Remember rare earth stocks? Those companies that were all the rage a few years back when everyone was worried about China controlling the supply of critical minerals? Well, they're back in the spotlight Monday, with USA Rare Earth Inc. (USAR) and MP Materials Corp. (MP) both climbing on a combination of a transformative deal and some fresh Wall Street love.
It's one of those days where two separate bullish catalysts collide to create real momentum. USA Rare Earth kicked things off by announcing it's buying Brazilian miner Serra Verde Group for $2.8 billion. That's not pocket change — it's $300 million in cash plus 126.85 million newly issued USAR shares.
Why does this matter? Serra Verde owns the Pela Ema mine, which USA Rare Earth CEO Barbara Humpton called a "one-of-a-kind asset" during a CNBC appearance Monday. Here's the key detail: it's apparently the only scaled producer outside Asia of all four magnetic rare earths — neodymium, praseodymium, dysprosium and terbium. These are the elements that make modern magnets work in everything from electric vehicles to wind turbines.
Humpton framed the deal in geopolitical terms, telling CNBC that "the world has become too dependent on a single source and it's high time to break that dependency." Translation: China currently dominates this market, and everyone from automakers to defense contractors would love to have alternatives.
The deal comes with some interesting financial engineering. Serra Verde already has a 15-year, 100% offtake agreement with what's described as a U.S. government-backed special purpose vehicle. Even better for USA Rare Earth, that agreement includes guaranteed price floors on all four of those magnetic elements. That's the kind of revenue visibility that makes bankers smile.
Management is guiding to $550 million to $650 million of run-rate EBITDA from Serra Verde by the end of 2027, with projections of roughly $1.8 billion in combined EBITDA by 2030. Those are big numbers for a company that closed Friday at $19.95 per share.
While all this was happening, Wedbush analyst Sam Brandeis decided to join the party. He initiated coverage on both USAR and MP Materials with Outperform ratings Monday, which helped extend the sector rally beyond just the M&A news.
For USA Rare Earth, Wedbush slapped a $29 price target (that's before the Serra Verde news was fully digested), implying roughly 45% upside from Friday's close. Brandeis cited the company's "heavy rare earth mine-to-magnet platform" anchored by what he called the largest HREE deposit.
For MP Materials, Wedbush set a $90 target and branded the company "America's designated rare earth national champion." The firm highlighted MP's vertical integration across the Mountain Pass mine and its Independence magnet facility in Fort Worth as what it called "the most underappreciated dimension of the bull case." The pitch here is that Mountain Pass stands as the lowest-cost producer of rare earth concentrate outside China.

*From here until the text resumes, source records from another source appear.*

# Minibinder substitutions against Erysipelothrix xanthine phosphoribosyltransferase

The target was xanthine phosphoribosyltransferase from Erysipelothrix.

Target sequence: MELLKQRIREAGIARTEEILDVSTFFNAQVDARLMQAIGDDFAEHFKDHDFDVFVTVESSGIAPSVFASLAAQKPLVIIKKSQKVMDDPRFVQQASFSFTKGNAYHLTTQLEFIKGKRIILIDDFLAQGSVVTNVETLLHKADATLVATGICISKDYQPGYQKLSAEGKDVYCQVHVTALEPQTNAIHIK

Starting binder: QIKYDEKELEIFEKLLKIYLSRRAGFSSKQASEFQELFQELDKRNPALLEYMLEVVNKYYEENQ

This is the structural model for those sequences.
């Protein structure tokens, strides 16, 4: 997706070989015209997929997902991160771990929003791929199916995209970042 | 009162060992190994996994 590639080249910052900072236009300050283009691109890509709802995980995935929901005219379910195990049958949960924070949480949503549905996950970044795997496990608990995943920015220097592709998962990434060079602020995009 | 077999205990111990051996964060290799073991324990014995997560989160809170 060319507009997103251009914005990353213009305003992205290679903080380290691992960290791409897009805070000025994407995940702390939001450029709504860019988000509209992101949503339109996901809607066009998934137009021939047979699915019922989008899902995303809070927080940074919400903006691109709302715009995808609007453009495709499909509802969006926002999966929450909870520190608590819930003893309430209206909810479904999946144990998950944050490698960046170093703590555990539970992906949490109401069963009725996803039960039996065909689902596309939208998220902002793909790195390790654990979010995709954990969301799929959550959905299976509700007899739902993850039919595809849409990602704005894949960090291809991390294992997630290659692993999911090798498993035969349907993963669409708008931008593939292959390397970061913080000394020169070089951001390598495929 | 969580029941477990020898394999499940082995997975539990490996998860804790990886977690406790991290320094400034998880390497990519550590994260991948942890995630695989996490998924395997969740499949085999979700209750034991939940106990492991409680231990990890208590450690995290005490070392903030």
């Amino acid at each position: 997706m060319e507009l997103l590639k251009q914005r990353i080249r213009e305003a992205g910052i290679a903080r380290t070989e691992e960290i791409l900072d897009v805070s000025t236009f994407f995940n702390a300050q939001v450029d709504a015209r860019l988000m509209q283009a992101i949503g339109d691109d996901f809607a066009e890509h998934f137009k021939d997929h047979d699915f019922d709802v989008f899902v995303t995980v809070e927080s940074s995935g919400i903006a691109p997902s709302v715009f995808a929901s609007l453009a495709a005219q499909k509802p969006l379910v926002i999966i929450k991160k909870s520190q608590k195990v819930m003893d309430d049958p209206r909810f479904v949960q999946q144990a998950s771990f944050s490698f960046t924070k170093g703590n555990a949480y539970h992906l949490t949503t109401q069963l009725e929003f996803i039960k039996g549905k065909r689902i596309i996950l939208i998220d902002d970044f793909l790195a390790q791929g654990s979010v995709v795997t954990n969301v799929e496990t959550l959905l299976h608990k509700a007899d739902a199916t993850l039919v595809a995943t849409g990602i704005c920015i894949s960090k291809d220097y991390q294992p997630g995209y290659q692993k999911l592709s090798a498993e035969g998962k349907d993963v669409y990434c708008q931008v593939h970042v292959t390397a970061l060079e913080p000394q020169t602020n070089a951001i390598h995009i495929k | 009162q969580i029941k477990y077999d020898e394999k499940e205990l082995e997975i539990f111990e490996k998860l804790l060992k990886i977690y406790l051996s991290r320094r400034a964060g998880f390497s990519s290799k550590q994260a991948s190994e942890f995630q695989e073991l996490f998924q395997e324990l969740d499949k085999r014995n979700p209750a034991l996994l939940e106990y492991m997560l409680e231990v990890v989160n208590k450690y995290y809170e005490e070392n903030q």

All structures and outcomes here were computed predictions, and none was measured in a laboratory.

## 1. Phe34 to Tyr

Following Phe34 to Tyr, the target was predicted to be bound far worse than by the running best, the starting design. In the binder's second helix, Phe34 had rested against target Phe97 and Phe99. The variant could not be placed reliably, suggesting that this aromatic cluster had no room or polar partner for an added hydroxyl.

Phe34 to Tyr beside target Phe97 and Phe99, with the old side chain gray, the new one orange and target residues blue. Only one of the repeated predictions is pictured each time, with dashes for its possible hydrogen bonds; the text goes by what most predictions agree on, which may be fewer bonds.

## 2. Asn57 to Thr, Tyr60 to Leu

So you've got two different stories here. USA Rare Earth is making a big, transformative acquisition to expand its footprint and secure supply outside Asia. MP Materials is the established player with what analysts see as an underappreciated integrated business model. Both are benefiting from renewed attention to a sector that had fallen off many investors' radar screens.

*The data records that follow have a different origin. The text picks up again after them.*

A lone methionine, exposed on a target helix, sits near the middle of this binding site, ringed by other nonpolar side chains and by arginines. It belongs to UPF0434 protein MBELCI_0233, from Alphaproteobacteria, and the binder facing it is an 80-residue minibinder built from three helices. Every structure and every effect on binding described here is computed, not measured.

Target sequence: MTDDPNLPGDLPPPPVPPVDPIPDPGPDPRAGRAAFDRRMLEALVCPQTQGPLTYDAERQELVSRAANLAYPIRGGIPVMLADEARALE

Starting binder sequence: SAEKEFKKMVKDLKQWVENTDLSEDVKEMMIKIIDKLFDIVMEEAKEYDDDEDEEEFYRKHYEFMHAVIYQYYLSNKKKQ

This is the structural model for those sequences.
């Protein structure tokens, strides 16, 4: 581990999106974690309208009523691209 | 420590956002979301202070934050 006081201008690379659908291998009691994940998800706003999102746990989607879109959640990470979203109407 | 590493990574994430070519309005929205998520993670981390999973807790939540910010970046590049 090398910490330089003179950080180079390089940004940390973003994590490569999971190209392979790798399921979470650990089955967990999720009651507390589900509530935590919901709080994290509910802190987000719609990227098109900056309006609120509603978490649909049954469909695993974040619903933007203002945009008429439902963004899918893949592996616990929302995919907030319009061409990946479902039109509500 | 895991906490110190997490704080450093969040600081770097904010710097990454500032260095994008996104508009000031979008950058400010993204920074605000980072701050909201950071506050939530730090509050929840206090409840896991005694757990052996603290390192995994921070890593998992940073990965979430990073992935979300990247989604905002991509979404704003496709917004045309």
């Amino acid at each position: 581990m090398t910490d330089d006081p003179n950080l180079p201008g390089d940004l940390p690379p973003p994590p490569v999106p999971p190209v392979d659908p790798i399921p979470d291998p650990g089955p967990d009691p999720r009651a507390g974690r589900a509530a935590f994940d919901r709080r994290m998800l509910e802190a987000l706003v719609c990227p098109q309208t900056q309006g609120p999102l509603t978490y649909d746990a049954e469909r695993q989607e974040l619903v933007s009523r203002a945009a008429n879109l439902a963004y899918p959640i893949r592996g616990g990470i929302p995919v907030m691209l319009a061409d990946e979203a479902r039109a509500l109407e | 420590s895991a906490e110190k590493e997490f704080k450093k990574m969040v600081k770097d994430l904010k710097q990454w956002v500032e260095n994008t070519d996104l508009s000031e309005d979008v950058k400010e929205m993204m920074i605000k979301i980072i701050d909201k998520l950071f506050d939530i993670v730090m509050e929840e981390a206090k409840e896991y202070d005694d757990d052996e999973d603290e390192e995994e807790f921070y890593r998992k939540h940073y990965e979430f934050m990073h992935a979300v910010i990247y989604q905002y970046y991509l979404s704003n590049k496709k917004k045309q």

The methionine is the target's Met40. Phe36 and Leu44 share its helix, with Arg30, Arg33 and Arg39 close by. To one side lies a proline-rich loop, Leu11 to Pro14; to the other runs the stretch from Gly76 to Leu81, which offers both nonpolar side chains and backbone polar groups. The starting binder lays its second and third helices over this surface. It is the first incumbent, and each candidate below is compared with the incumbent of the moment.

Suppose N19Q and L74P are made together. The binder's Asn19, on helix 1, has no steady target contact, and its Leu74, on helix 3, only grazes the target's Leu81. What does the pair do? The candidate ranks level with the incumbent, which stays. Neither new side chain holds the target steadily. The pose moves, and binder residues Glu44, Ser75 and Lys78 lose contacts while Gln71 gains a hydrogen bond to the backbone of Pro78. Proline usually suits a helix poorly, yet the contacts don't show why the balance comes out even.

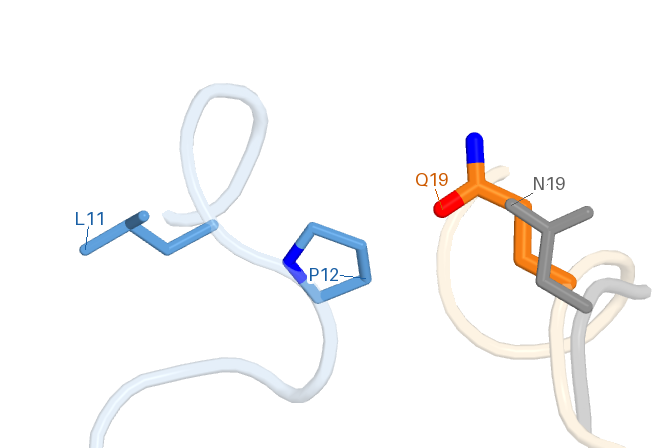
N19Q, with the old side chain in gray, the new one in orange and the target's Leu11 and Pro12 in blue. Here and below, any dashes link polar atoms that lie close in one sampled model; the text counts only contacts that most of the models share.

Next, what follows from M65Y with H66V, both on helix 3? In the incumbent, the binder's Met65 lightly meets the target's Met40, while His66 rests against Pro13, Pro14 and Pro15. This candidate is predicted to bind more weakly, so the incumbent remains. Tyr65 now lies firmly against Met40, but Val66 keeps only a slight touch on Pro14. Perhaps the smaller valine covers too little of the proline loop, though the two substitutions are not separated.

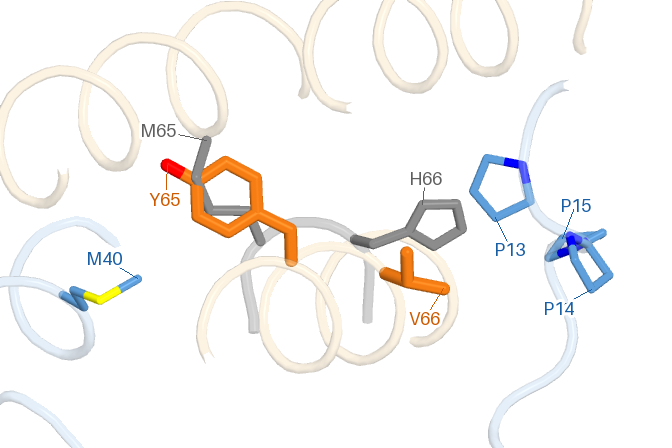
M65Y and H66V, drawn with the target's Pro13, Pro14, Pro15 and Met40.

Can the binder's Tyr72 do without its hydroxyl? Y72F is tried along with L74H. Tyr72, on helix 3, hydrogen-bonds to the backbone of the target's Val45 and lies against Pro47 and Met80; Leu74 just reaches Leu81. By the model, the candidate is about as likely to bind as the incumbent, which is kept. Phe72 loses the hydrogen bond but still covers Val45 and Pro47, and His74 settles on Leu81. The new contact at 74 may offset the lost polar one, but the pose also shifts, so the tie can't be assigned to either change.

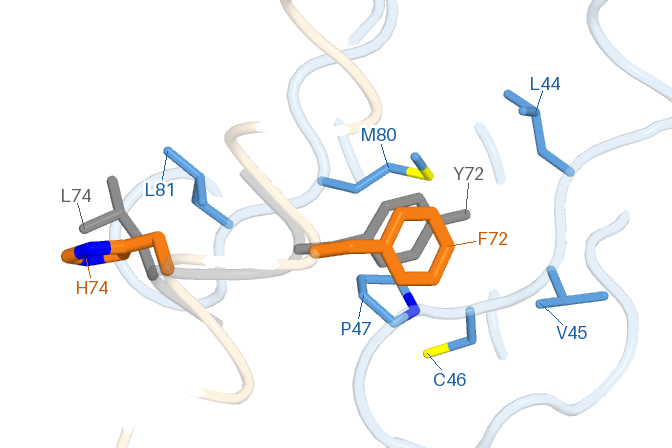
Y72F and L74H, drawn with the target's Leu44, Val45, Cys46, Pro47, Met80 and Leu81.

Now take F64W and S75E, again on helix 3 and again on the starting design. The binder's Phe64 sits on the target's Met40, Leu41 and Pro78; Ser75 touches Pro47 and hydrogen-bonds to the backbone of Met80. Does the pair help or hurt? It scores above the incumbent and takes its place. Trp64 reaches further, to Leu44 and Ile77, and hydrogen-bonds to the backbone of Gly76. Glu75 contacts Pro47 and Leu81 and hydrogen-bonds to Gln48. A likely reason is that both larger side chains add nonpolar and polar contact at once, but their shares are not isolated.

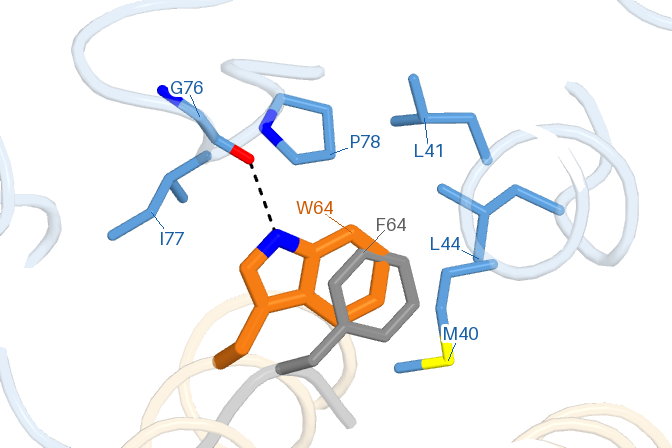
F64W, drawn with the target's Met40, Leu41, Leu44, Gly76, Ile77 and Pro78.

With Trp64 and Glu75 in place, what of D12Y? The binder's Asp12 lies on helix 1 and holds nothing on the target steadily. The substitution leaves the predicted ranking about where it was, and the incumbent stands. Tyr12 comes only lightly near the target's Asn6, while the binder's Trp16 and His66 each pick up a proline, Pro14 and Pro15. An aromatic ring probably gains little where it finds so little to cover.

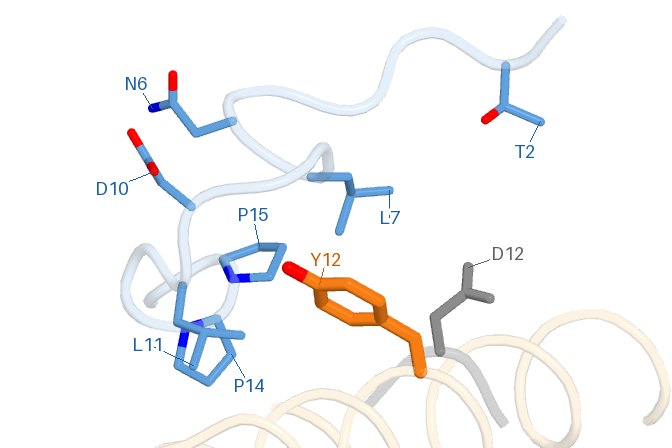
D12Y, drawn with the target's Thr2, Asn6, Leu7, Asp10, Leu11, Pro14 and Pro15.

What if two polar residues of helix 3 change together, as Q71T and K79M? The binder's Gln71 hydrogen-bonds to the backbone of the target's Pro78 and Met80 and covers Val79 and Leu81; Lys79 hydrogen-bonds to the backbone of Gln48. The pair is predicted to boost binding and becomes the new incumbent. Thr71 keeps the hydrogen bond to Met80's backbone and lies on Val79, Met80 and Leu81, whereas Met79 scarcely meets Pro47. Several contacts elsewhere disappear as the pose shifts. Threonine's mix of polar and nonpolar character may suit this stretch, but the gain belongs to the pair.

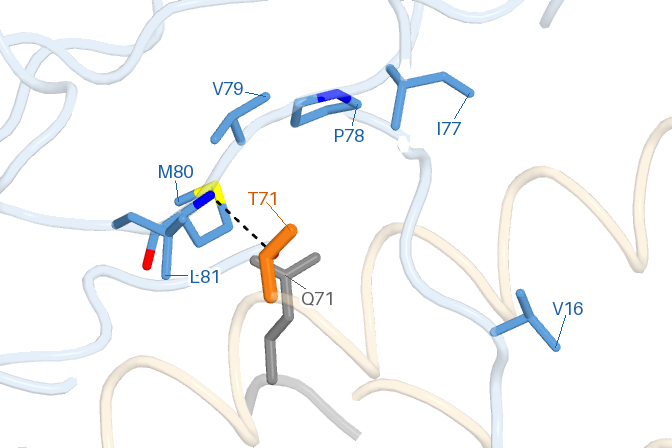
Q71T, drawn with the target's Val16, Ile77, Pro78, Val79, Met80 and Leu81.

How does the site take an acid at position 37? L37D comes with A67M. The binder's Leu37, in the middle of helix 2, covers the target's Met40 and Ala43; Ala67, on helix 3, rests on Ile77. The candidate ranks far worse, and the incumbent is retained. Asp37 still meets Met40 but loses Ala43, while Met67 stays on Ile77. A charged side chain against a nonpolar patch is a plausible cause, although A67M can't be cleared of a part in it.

What's interesting is how these moves fit into broader trends. The push for electric vehicles, renewable energy, and secure supply chains for critical minerals hasn't gone away — it's just taken a back seat to other market narratives at times. When a major acquisition and bullish analyst coverage happen on the same day, it reminds everyone why these stocks mattered in the first place.
The rare earth trade isn't just about digging rocks out of the ground. It's about geopolitics, industrial policy, and the materials that power the energy transition. When companies like USA Rare Earth make billion-dollar bets to diversify supply away from China, and when analysts start talking about "national champions" again, you know this sector is back in play.